After leading HP through what is frequently referred to as the largest corporate break-up in history, Meg Whitman announced that she will step down as CEO of HPE to be replaced by Antonio Neri as of 1 February.
Whitman will be leaving a legacy at HPE stretching over six years, orchestrating the divestment of HPE's software business including an $8.8bn (£6.6bn) spin-merger of non-core software assets with Micro Focus and flogging its Enterprise Services business to CSC in May 2016.
In September, reports emerged that Whitman planned to go ahead with axing 10 per cent of HPE's workforce, resulting in 5,000 lost jobs as part of its HPE Next programme, which plans to "reduce the layers" of the company and save $1.5bn over the next three years.
Overseeing its "streamlining" process has been down to Antonio Neri, who will take the reins of HPE next year.
But who is Antonio Neri?
The new CEO was promoted to a newly created position as president of HPE on 21 June, from his previous post as executive vice president of the company. Neri has been with HP and HPE since 1995 when he joined as an EMEA customer services engineer.
He quickly climbed the ranks of HP, becoming worldwide director of Imaging and Print services in 1997, then vice president of HP personal systems and customer services in 2004, then headed up the firm's services business unit in 2013 before moving to servers and networking in 2014 until 2015.
So what's the main difference between Whitman and Neri? While Whitman comes from a sales and business background, obtaining a bachelors in economics at Princeton University then an MBA at Harvard Business School, it is clear that Neri's roots are in engineering.
Neri spent four years studying computer science at the Universidad Technológia Nacional in Buenos Aires between 1986 and 1990 after completing a bachelors in electronics at an Argentinian technical university called ENET.
Steinar Sønsteby, CEO of one of Europe's largest resellers Atea pointed out a recent trend among technology vendor giants in opting for technical - rather than sales - oriented personnel as chief executives.
HP certainly hasn't had a technology-led CEO for the last two decades. Former CEOs Leó Apotheker, Cathie Lesjak, Mark Hurd and Carly Fiorina all had their roots in sales or finance. The last HP CEO to come from an engineering background was Lewis Platt, who held the chief executive role from 1992 until 1999.
Sønsteby pointed to tech giants IBM, Microsoft, Cisco VMware and, to some degree, Apple, which have all seen a change of CEO in the last five years, and have each gone for a chief executive with engineering rather than sales experience.
"Antonio knows the company well and he is well suited for the task," he said. "As the tempo of development increases [at HPE] I think this makes sense."
The Atea chief also said he was surprised the CEO change has been announced now, rather than when HP split the company last year.
HPE's new CEO announcement draws attention to another trend among the industry's IT giants: hiring from within.
Tim Cook, Apple's current CEO, joined the company in 1998, and was picked for the chief executive post 13 years later in 2011.
Similarly, Microsoft chose Satya Nadella as CEO in 2014 following on from Steve Ballmer.

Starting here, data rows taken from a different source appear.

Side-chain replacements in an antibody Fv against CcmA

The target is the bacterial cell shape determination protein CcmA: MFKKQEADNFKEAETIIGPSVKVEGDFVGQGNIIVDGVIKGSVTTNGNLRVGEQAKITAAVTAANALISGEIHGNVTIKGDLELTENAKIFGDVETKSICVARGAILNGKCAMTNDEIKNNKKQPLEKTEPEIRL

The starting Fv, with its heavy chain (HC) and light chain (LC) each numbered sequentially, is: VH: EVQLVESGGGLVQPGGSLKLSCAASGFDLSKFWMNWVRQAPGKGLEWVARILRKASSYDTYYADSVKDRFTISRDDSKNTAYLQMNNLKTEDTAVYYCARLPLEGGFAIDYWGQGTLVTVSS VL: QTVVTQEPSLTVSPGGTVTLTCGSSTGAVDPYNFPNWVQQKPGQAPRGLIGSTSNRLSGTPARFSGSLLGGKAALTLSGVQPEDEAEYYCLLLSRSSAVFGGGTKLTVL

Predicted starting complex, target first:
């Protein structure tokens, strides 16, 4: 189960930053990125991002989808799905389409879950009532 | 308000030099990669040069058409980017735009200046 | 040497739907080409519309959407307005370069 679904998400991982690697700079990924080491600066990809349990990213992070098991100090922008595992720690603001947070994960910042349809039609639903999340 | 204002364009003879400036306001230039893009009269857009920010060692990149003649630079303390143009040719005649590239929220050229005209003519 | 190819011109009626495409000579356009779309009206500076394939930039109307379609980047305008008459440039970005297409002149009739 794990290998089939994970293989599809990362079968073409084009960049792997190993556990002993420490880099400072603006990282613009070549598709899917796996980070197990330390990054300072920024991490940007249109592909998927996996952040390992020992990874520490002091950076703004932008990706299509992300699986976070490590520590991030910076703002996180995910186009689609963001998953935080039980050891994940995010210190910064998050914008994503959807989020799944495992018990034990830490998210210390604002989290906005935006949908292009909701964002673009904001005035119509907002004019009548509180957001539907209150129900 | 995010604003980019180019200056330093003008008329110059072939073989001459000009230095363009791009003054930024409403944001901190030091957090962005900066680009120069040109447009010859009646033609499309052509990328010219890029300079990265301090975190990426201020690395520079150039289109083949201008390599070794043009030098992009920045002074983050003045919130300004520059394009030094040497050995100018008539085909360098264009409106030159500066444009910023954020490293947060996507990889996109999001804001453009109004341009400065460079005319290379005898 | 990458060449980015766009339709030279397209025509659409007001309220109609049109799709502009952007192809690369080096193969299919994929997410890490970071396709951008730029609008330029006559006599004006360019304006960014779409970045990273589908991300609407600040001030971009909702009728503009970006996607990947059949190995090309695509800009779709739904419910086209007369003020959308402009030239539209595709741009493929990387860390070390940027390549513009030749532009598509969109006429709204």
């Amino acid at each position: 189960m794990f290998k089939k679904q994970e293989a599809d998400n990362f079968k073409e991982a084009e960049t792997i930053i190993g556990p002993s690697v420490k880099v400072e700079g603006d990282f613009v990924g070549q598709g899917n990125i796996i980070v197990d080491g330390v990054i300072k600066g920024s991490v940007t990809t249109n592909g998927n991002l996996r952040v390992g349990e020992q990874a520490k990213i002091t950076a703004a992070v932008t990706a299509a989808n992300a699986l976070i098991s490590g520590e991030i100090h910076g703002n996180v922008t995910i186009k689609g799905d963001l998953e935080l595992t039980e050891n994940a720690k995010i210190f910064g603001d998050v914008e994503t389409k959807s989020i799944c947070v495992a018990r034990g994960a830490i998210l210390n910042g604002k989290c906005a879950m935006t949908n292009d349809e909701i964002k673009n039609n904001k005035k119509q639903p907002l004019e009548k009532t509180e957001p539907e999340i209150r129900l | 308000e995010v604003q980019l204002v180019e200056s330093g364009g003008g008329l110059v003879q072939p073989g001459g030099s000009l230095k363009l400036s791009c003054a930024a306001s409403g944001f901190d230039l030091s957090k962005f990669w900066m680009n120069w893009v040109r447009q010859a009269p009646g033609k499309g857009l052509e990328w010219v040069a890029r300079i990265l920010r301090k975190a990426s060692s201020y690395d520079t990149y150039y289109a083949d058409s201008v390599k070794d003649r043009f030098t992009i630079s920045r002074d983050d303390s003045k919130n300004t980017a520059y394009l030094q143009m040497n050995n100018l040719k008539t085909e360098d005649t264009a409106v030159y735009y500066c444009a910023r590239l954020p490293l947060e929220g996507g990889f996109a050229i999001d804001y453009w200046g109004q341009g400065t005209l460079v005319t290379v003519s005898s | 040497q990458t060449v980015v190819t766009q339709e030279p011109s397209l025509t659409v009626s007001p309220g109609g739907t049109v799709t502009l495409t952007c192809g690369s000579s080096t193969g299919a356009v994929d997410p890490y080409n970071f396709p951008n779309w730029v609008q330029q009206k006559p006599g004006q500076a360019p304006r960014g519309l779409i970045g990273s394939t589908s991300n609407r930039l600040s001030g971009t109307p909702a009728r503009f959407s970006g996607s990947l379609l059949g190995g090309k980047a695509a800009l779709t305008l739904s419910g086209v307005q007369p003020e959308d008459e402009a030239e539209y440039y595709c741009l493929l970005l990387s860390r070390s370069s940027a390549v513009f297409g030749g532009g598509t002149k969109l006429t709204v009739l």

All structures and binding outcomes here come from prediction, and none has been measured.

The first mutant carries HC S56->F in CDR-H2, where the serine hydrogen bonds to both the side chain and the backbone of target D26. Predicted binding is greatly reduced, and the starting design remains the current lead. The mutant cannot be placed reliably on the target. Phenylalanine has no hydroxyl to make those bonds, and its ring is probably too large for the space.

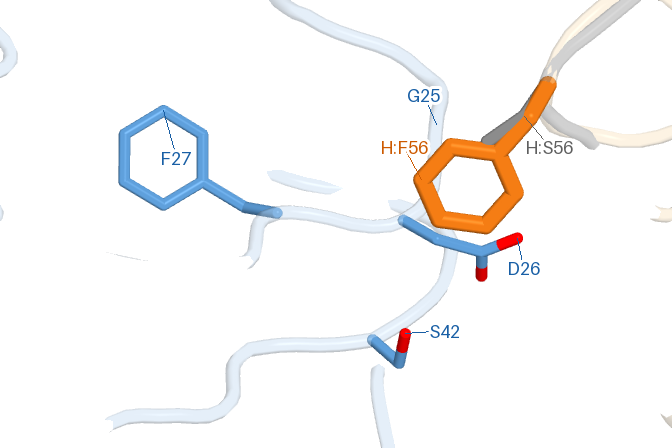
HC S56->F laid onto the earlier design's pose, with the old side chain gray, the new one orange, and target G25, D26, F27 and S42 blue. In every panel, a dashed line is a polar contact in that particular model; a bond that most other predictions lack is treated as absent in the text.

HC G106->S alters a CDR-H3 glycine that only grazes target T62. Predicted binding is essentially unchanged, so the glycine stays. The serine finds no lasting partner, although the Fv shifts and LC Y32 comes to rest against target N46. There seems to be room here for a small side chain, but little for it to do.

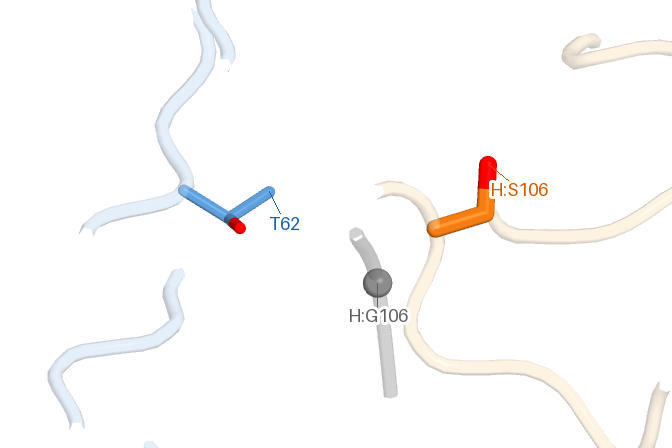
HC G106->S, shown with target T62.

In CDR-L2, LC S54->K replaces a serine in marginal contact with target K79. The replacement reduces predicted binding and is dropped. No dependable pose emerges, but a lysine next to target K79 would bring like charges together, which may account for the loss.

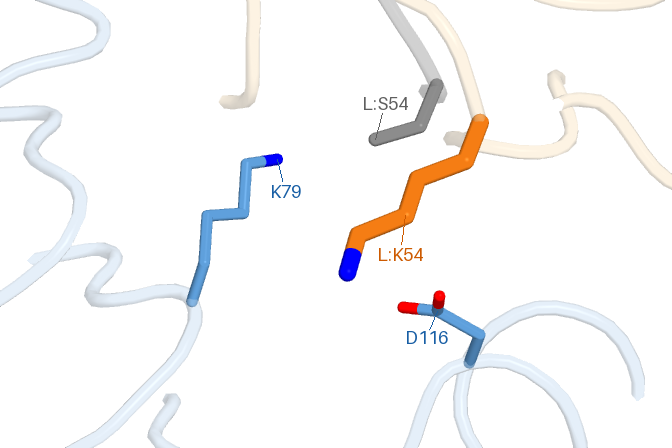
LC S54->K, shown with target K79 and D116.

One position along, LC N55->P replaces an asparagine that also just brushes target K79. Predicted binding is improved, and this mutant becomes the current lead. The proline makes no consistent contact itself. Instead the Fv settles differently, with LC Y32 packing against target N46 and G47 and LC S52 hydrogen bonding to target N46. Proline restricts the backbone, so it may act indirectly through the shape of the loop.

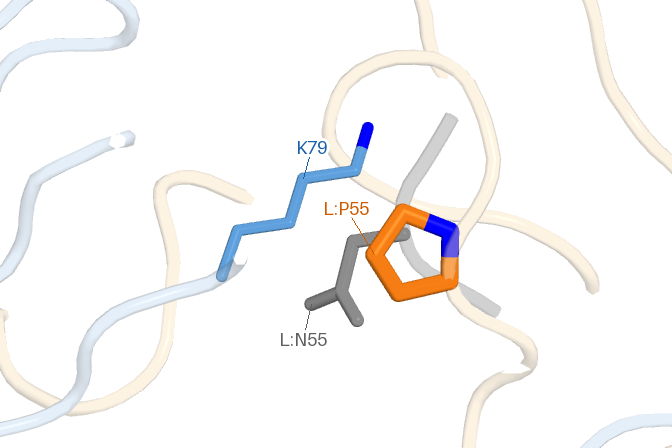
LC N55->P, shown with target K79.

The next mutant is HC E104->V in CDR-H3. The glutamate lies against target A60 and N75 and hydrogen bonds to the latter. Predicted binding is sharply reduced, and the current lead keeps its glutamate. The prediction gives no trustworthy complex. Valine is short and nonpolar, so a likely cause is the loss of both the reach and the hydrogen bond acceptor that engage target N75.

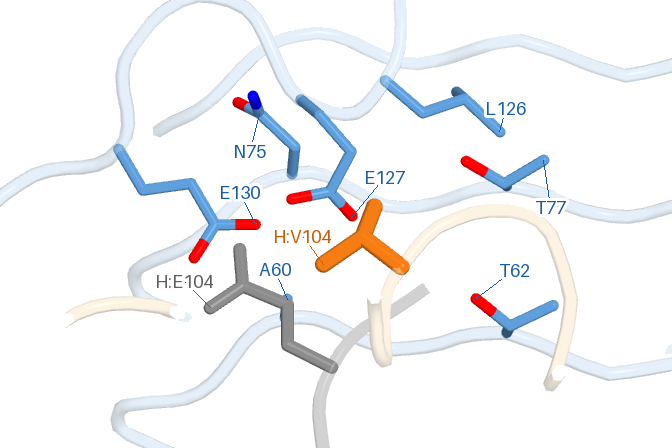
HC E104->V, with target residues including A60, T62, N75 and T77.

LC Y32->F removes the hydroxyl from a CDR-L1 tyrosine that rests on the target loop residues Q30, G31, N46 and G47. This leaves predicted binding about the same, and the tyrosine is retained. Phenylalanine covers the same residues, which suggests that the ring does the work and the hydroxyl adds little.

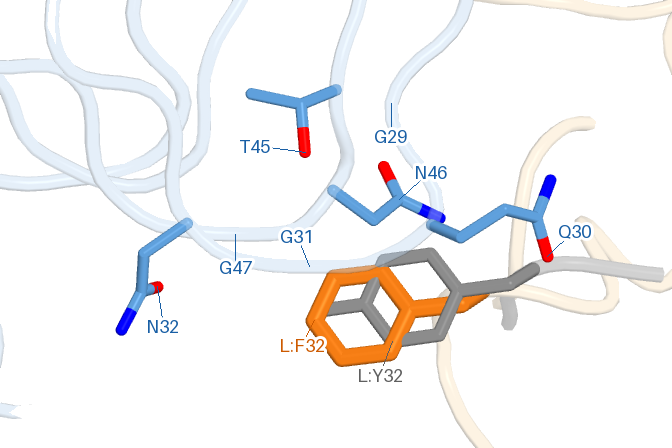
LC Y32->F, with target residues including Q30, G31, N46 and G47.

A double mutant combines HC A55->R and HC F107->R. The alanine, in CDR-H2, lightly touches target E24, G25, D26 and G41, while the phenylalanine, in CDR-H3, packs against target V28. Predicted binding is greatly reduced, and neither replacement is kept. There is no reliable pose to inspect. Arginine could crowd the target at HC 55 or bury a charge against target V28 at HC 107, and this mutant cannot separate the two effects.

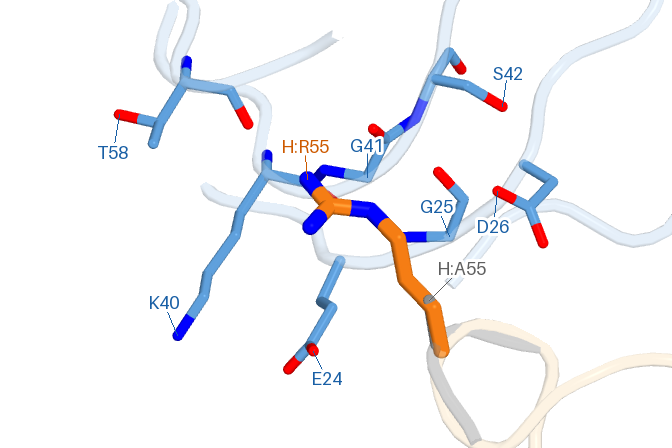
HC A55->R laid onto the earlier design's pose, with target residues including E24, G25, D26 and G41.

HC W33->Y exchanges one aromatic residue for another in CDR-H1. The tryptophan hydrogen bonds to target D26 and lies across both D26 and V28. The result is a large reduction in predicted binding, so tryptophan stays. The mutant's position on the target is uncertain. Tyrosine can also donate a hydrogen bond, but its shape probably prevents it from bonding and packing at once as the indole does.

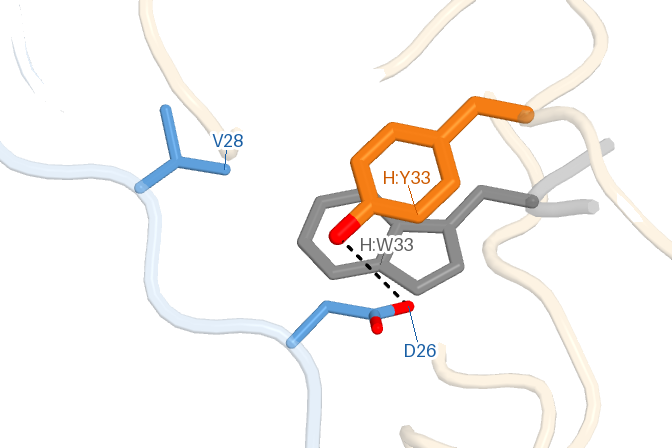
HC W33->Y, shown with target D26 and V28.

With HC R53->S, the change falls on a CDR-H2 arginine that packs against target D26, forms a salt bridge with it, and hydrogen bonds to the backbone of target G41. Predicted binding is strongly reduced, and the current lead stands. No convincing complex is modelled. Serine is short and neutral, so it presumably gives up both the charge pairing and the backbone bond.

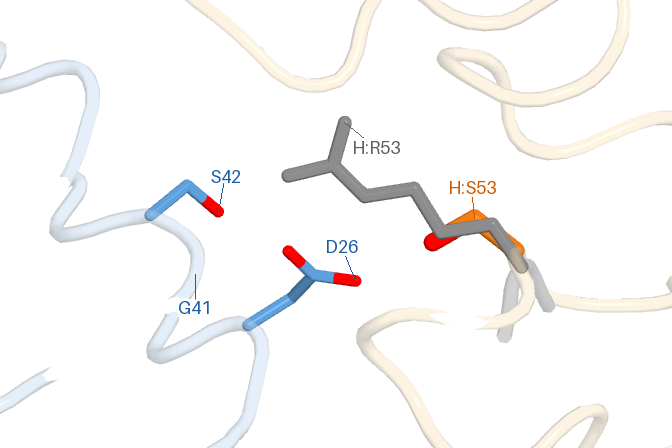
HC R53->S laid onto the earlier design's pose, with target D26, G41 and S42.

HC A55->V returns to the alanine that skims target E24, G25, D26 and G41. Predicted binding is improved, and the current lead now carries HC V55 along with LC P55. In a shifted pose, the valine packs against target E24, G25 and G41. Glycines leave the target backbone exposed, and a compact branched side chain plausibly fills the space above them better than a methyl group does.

Nadella joined Microsoft in 1992 and climbed the corporate ladder to become EVP of its Cloud and Enterprise group.
Now HPE is the latest vendor to reward personnel who have stuck with the company for more than a decade. Neri will have to plough on with Whitman's hard-line de-layering programme as the vendor's new CEO. And with HPE shares tumbling by eight per cent after the CEO change was announced, and a recent Q4 that saw earnings drop considerably, the 50-year-old will surely have his work cut out for him.